How COVID-19 has made art more accessible online

The communal grief caused by the isolation of the COVID-19 pandemic has caused many artists and gallery owners such as poet Yasmeen Nematt Alla and artist and gallery owner Laureen Marchand to reevaluate the accessibility of their artistic spaces. 

In the wake of COVID-19, many artists have turned to showcasing their art virtually on social media platforms such as Tik Tok, making their art easily accessible online (Amanda McGee/RSJ).

“People feel attracted to art when they’re grieving the most, when they’re the loneliest,” says Yasmeen Nematt Alla, a Toronto-based artist and poet who made a zine in June of 2021 called “In Colouring Grief”, in which people submitted their personal grievances and then received a translation of their grief from Yasmeen.

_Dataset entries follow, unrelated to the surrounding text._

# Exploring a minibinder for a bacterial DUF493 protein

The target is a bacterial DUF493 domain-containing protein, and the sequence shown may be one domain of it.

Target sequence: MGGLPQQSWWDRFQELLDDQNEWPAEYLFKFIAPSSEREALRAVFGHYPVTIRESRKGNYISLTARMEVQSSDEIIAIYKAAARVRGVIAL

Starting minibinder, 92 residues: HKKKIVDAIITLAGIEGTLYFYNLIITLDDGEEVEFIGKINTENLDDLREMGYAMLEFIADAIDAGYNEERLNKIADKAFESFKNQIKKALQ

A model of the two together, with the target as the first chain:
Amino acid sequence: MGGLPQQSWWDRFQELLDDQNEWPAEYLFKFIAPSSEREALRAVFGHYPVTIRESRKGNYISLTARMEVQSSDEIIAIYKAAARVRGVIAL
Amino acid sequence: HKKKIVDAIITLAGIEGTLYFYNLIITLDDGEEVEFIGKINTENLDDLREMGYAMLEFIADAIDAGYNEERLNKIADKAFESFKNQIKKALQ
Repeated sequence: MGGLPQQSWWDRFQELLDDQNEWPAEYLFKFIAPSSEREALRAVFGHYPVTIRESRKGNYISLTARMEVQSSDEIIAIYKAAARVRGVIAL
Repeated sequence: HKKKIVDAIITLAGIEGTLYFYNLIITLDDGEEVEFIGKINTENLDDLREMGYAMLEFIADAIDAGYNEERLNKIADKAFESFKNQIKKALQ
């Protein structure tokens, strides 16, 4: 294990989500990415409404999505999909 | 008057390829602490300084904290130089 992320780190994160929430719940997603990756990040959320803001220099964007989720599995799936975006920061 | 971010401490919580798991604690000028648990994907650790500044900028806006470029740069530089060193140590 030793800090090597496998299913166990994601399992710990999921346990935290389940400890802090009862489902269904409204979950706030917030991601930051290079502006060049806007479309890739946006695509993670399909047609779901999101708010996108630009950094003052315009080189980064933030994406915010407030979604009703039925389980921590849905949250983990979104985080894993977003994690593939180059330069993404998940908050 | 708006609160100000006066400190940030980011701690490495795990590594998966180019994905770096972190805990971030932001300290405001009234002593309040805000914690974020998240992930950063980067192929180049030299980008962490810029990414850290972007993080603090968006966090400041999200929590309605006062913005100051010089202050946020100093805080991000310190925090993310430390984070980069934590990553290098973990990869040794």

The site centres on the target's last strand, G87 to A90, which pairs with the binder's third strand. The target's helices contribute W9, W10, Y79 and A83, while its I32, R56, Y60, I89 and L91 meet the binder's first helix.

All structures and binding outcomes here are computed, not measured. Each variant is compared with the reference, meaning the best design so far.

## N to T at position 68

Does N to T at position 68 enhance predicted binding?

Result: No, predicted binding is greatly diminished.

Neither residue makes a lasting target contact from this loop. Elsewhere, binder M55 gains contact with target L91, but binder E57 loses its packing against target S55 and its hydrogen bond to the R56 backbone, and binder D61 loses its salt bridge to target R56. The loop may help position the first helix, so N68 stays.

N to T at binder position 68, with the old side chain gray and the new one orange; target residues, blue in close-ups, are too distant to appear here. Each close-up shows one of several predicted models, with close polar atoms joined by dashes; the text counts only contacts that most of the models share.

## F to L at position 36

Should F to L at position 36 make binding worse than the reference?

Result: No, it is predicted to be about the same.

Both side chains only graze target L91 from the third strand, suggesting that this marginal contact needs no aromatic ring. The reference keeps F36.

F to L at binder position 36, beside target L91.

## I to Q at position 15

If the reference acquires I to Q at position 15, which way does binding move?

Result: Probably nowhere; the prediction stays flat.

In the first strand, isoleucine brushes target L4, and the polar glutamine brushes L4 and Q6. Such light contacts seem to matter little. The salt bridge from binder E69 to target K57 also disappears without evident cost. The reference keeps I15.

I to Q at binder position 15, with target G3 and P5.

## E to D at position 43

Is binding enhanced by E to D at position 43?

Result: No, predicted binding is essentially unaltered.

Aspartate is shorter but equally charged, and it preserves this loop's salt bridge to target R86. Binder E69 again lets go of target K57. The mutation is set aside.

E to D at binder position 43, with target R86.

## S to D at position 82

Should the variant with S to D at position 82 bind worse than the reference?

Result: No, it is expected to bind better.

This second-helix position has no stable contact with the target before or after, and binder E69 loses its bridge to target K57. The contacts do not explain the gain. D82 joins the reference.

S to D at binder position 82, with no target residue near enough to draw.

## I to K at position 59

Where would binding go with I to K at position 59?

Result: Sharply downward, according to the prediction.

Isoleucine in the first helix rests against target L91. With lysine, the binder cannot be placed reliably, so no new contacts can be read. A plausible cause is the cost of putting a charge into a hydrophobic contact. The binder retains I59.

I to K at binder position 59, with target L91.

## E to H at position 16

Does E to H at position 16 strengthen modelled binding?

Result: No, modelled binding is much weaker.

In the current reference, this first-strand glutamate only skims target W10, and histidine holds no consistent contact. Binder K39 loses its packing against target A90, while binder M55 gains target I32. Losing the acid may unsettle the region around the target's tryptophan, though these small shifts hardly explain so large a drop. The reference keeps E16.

For many artists, the inaccessibility of art due to COVID-19 restrictions has pushed conversation towards how artists should sculpt their online spaces in order to provide sanction for people experiencing anguish.

“A lot of artists are having a lot of conversations about how to create (online) spaces that are rooted in care and rooted in acknowledging grief and trauma,” says Nematt Alla.

Social media has helped many people gain access to artistic spaces, said Val Marie, Sask.-based artist and founder of “The Grassland Gallery Online,” Laureen Marchand.

“(Social media) is a platform for information,” said Marchand in a Zoom call, “it’s made access to the arts so much more possible for so many people.”

Marchand believes that the collective grief and trauma caused by the shared experience of living through a pandemic has made traditional artistic spaces such as galleries and museums reconsider the way that people connect with art.

“(The pandemic has) been an expansion of awareness of the possibility of accessibility and people suddenly realizing that if we’re going to continue to connect, we have to work at it in a different way than just relying on the traditional forms of waiting for people to come to us and I think social media has really helped that,” says Marchand.